WHAT NEEDS TO BE DONE –
Taking the line with "Step 1 changes" as the first and the line with "Step 2 combines" as the last, set down the lines below exactly, pictures excluded.

(Records from a data source)

--- --- ---

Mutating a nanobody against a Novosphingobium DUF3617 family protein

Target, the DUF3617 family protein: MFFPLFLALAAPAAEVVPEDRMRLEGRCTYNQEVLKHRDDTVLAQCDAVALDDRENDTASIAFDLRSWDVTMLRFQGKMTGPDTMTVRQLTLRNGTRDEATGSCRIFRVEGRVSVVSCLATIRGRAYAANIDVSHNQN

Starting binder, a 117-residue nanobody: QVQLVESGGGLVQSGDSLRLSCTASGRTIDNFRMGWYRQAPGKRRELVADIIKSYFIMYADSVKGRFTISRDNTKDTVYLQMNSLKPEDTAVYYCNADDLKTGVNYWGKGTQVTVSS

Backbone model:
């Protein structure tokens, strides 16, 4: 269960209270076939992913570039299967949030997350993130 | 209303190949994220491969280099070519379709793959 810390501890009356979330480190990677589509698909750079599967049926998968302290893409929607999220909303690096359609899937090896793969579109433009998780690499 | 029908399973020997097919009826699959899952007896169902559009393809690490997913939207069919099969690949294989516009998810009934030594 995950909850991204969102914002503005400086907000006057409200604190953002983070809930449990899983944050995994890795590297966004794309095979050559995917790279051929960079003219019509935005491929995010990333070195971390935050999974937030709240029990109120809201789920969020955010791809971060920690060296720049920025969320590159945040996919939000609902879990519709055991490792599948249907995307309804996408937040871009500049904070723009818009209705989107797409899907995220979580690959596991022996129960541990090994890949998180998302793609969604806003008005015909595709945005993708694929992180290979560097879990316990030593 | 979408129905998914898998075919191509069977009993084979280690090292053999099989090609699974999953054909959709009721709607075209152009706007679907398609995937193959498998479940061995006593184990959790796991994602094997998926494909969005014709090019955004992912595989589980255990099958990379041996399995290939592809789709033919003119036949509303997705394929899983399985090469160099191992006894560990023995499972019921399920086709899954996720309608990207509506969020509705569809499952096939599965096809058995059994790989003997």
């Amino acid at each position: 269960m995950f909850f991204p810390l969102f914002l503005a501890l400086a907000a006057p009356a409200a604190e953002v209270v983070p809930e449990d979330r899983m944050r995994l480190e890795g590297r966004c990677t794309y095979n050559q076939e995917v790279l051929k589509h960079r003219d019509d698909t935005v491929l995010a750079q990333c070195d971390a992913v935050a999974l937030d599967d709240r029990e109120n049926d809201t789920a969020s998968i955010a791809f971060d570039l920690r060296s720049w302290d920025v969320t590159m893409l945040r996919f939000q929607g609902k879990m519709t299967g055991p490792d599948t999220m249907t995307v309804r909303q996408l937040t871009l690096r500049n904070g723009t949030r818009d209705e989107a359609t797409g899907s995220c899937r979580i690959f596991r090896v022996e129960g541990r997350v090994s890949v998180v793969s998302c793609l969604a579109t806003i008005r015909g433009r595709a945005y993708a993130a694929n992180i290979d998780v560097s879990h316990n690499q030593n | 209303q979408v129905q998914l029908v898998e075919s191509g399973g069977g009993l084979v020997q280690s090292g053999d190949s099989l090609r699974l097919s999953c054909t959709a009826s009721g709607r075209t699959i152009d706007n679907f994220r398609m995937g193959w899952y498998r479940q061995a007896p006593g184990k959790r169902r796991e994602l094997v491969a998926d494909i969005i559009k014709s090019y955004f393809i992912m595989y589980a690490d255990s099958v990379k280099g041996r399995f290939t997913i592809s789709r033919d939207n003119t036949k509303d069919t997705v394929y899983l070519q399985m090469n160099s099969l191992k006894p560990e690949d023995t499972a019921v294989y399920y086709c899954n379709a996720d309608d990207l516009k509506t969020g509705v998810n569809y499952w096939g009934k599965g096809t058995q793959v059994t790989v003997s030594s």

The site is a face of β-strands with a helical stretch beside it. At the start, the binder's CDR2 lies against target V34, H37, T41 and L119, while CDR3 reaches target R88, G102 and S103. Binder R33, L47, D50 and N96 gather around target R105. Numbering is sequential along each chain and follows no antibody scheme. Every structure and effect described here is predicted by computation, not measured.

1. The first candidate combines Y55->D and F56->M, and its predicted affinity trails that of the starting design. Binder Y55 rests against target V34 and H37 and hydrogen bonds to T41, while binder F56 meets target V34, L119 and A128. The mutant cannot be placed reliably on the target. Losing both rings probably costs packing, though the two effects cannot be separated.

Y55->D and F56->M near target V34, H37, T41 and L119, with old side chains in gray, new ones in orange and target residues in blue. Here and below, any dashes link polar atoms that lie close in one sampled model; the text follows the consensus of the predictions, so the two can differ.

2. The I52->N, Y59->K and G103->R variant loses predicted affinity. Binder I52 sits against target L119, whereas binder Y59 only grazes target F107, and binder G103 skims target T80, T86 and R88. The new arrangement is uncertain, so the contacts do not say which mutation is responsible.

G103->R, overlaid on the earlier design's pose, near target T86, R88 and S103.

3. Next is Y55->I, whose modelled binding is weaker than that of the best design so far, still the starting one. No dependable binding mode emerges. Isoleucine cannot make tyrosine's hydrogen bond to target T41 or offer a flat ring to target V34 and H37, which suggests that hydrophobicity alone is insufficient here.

--- --- ---

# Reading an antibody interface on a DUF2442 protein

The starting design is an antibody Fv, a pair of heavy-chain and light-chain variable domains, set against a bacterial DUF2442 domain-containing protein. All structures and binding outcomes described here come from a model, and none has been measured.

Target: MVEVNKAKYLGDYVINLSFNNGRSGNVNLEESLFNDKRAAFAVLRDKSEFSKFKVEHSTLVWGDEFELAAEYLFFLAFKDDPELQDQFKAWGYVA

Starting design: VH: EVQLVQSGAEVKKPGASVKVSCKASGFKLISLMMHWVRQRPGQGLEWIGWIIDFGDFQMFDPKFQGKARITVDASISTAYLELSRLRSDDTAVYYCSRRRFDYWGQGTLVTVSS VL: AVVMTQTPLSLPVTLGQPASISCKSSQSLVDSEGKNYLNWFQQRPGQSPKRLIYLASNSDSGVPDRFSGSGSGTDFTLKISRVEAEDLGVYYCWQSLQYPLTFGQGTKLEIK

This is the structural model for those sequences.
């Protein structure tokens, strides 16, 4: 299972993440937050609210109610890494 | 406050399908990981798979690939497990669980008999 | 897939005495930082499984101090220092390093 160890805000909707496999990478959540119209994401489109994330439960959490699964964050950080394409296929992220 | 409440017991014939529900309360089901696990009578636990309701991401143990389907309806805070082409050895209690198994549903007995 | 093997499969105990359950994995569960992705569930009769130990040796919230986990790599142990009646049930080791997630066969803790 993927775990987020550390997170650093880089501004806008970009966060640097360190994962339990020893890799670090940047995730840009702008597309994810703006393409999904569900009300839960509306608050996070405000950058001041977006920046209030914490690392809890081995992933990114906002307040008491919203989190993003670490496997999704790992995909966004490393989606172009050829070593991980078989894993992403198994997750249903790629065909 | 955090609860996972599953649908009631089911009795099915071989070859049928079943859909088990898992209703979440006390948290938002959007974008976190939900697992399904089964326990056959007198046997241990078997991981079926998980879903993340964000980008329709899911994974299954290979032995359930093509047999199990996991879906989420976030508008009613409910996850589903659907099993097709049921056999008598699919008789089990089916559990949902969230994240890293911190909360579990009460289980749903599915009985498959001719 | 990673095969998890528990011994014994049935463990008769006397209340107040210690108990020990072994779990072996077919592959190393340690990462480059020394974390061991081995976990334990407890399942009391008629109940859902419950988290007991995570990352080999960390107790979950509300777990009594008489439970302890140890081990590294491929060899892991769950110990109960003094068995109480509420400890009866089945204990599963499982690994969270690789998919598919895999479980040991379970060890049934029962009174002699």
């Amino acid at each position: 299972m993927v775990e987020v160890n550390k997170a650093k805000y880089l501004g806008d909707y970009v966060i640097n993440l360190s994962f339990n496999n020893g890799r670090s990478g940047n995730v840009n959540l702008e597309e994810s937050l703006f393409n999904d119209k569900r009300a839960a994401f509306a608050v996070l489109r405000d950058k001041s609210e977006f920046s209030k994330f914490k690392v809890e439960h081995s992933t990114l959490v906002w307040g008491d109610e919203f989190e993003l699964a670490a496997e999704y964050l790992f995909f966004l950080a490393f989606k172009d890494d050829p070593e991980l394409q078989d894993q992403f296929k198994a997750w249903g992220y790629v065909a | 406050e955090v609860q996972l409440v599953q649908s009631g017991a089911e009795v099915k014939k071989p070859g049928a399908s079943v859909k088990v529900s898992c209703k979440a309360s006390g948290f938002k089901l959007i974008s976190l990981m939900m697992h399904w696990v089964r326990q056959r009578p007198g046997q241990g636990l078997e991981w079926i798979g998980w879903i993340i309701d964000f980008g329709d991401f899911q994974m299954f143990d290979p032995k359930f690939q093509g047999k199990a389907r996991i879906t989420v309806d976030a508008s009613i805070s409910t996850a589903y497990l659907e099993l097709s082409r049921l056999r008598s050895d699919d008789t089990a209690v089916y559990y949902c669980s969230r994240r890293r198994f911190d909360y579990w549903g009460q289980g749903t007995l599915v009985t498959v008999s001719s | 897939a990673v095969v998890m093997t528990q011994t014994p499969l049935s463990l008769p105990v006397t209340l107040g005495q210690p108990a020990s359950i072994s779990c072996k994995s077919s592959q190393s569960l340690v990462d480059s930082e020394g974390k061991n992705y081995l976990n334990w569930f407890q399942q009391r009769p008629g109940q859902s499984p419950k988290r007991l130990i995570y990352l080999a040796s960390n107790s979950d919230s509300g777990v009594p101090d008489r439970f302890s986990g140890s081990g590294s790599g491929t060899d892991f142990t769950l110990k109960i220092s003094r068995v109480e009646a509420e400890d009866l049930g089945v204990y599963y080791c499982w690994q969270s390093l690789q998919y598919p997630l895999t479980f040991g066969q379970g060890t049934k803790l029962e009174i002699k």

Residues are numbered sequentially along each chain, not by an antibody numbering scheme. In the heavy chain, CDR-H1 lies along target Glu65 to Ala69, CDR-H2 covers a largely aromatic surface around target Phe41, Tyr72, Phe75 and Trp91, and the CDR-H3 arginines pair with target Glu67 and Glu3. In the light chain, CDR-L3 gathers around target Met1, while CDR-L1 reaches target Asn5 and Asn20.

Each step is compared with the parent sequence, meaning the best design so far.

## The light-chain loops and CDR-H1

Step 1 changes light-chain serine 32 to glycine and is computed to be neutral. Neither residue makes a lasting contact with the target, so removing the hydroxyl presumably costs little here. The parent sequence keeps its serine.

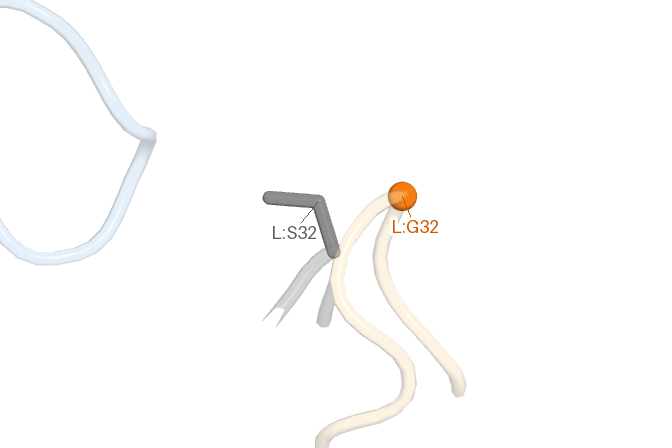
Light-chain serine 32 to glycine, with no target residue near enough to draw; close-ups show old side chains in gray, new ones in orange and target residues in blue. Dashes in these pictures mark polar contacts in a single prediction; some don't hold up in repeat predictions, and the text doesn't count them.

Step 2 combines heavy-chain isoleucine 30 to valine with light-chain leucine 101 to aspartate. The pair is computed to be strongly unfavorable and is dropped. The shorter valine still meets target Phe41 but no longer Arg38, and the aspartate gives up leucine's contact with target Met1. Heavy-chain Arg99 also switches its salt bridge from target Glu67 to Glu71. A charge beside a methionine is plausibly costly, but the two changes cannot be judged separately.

--- --- ---

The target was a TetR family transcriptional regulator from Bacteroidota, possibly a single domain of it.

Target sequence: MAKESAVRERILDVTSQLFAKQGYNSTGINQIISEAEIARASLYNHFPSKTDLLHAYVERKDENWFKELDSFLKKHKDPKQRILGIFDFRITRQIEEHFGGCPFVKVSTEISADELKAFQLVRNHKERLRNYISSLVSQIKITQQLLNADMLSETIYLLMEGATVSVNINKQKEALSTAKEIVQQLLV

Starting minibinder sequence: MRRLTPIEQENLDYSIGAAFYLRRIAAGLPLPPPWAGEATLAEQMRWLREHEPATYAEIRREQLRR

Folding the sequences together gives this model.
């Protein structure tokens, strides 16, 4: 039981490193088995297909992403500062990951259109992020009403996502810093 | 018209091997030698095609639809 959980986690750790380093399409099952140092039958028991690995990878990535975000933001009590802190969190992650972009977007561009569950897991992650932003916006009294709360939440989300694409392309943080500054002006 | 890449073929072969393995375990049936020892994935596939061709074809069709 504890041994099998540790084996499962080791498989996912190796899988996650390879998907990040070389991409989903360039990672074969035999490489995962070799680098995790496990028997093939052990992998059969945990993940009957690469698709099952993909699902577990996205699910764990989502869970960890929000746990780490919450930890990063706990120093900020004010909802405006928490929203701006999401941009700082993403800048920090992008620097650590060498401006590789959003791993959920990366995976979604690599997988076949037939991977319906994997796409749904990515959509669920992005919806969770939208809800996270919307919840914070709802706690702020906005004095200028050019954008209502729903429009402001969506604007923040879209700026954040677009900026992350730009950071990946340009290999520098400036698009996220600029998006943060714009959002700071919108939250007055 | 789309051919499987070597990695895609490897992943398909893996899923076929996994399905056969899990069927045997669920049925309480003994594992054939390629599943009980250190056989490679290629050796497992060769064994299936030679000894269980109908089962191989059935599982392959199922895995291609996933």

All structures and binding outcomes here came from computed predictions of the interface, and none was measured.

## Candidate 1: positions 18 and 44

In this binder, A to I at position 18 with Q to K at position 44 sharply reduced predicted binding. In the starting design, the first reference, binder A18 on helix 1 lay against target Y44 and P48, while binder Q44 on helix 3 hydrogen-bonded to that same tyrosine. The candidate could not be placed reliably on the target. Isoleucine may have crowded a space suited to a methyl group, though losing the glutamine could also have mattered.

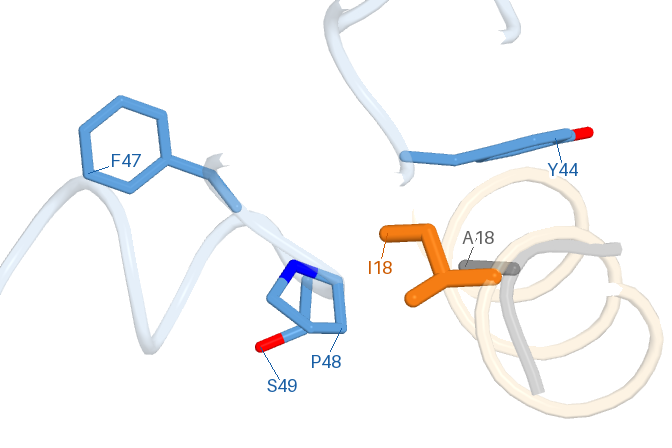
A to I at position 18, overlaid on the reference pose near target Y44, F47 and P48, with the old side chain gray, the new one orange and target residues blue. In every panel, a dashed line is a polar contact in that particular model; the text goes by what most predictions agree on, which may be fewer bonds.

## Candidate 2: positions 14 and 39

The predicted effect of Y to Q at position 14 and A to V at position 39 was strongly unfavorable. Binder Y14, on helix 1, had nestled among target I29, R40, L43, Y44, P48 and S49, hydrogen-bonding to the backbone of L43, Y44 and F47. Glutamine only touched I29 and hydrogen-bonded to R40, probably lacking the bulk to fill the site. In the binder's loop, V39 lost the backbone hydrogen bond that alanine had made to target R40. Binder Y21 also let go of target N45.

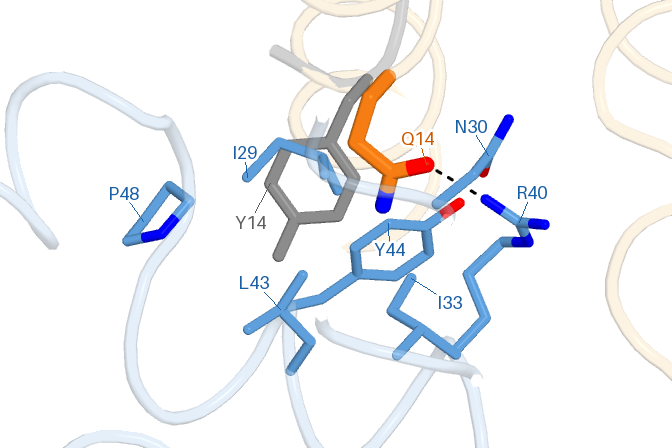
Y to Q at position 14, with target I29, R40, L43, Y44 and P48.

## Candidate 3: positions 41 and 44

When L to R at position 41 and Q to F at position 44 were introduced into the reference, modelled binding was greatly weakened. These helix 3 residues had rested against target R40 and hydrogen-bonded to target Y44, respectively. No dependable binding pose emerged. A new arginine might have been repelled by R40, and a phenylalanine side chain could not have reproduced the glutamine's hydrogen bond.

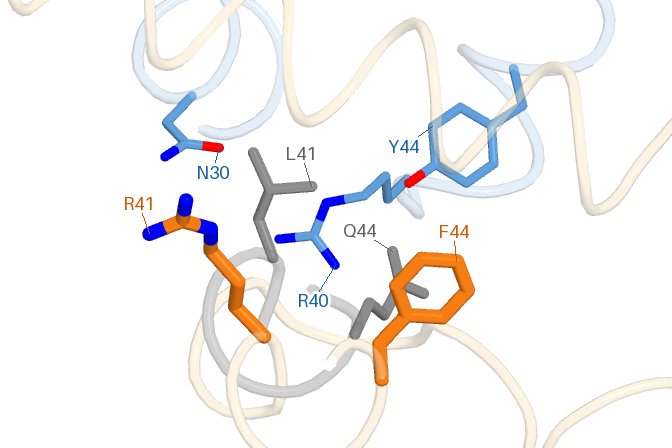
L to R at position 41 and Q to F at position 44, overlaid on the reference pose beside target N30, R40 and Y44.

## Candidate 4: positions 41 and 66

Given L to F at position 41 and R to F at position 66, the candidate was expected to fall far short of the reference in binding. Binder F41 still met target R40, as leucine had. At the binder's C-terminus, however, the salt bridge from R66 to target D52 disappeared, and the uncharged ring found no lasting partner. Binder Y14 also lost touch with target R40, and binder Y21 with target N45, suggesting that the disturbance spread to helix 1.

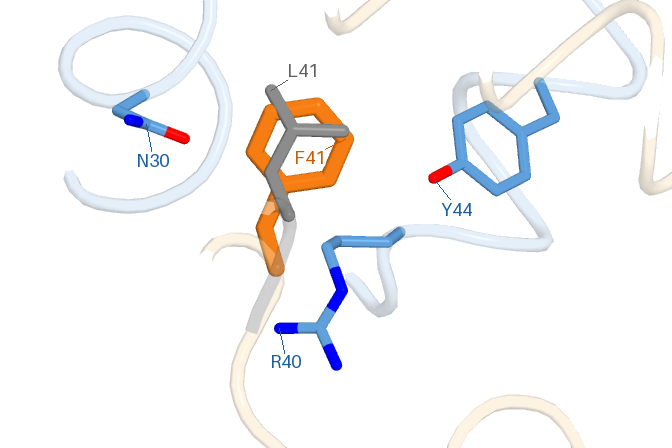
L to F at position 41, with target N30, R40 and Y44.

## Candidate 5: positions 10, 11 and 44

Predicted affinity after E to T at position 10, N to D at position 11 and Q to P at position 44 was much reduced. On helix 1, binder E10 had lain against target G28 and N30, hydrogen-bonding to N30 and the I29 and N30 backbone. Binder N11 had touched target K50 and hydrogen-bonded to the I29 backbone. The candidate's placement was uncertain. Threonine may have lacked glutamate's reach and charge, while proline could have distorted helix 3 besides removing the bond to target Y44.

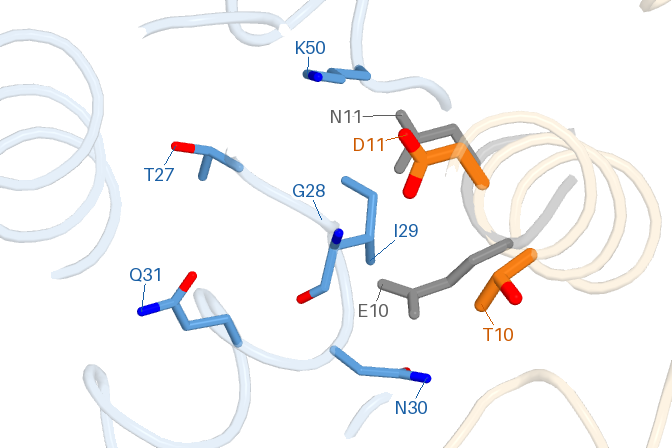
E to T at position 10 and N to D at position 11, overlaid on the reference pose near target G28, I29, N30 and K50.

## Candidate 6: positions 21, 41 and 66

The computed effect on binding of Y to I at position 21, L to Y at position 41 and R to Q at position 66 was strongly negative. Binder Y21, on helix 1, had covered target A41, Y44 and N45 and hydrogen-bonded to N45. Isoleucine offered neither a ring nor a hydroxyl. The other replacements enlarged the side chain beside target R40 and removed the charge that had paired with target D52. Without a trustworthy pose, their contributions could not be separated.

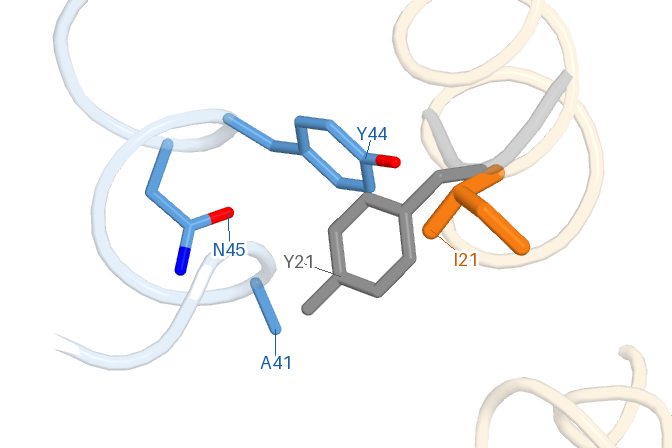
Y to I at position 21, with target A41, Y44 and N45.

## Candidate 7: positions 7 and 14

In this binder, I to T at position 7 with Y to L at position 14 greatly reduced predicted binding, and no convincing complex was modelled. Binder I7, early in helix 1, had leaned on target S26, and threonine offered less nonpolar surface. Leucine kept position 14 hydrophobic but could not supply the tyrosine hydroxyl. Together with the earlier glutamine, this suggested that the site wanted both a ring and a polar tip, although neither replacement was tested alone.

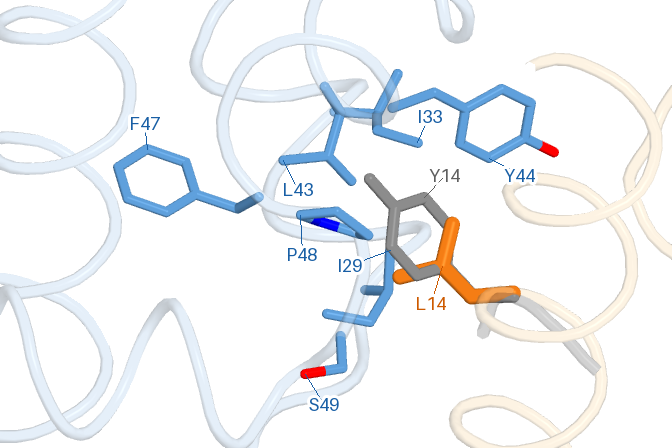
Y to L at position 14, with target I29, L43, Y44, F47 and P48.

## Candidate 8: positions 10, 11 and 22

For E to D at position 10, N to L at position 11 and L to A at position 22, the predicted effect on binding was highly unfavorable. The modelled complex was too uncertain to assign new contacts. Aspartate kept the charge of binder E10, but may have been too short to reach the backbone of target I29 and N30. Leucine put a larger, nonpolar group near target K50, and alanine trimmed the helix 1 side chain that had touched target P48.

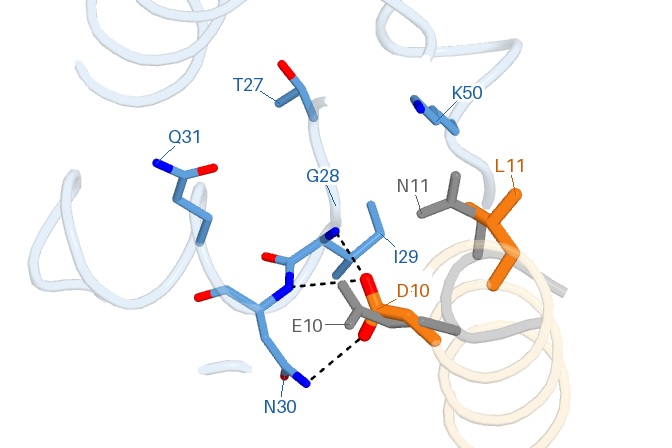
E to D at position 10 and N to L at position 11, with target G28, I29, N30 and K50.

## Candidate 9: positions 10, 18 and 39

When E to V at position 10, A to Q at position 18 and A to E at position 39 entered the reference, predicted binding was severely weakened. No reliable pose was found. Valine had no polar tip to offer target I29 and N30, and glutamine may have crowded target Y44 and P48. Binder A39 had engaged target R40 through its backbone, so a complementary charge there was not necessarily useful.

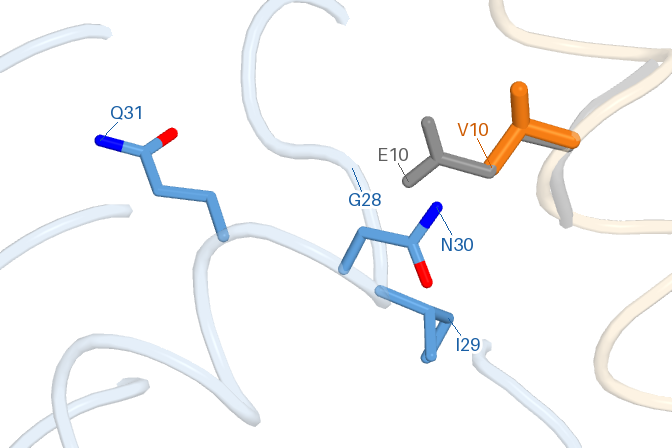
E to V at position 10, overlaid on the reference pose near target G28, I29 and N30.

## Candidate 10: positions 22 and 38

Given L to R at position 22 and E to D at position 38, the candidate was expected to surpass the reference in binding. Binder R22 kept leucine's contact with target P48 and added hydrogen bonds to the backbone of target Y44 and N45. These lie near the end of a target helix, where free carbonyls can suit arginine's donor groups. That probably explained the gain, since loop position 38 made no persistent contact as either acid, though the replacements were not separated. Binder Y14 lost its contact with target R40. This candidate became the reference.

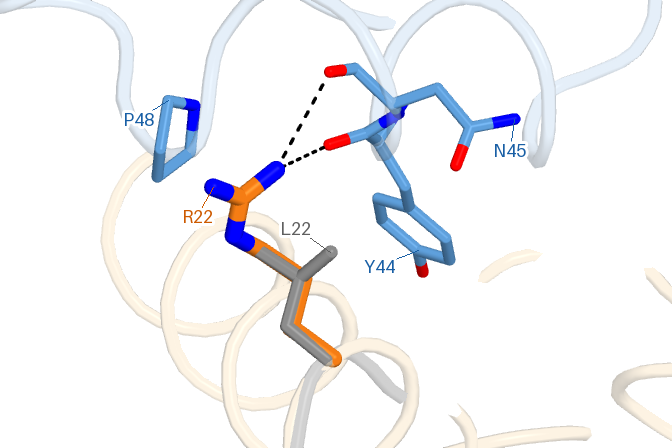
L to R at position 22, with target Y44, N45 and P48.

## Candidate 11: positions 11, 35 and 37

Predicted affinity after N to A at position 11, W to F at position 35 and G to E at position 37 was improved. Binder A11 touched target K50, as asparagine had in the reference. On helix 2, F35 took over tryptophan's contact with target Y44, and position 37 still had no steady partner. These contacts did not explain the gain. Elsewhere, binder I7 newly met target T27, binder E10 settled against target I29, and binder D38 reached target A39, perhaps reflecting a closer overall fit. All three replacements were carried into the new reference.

--- --- ---

THE COMPLETED TASK –
Step 1 changes light-chain serine 32 to glycine and is computed to be neutral. Neither residue makes a lasting contact with the target, so removing the hydroxyl presumably costs little here. The parent sequence keeps its serine.

Light-chain serine 32 to glycine, with no target residue near enough to draw; close-ups show old side chains in gray, new ones in orange and target residues in blue. Dashes in these pictures mark polar contacts in a single prediction; some don't hold up in repeat predictions, and the text doesn't count them.

Step 2 combines heavy-chain isoleucine 30 to valine with light-chain leucine 101 to aspartate. The pair is computed to be strongly unfavorable and is dropped. The shorter valine still meets target Phe41 but no longer Arg38, and the aspartate gives up leucine's contact with target Met1. Heavy-chain Arg99 also switches its salt bridge from target Glu67 to Glu71. A charge beside a methionine is plausibly costly, but the two changes cannot be judged separately.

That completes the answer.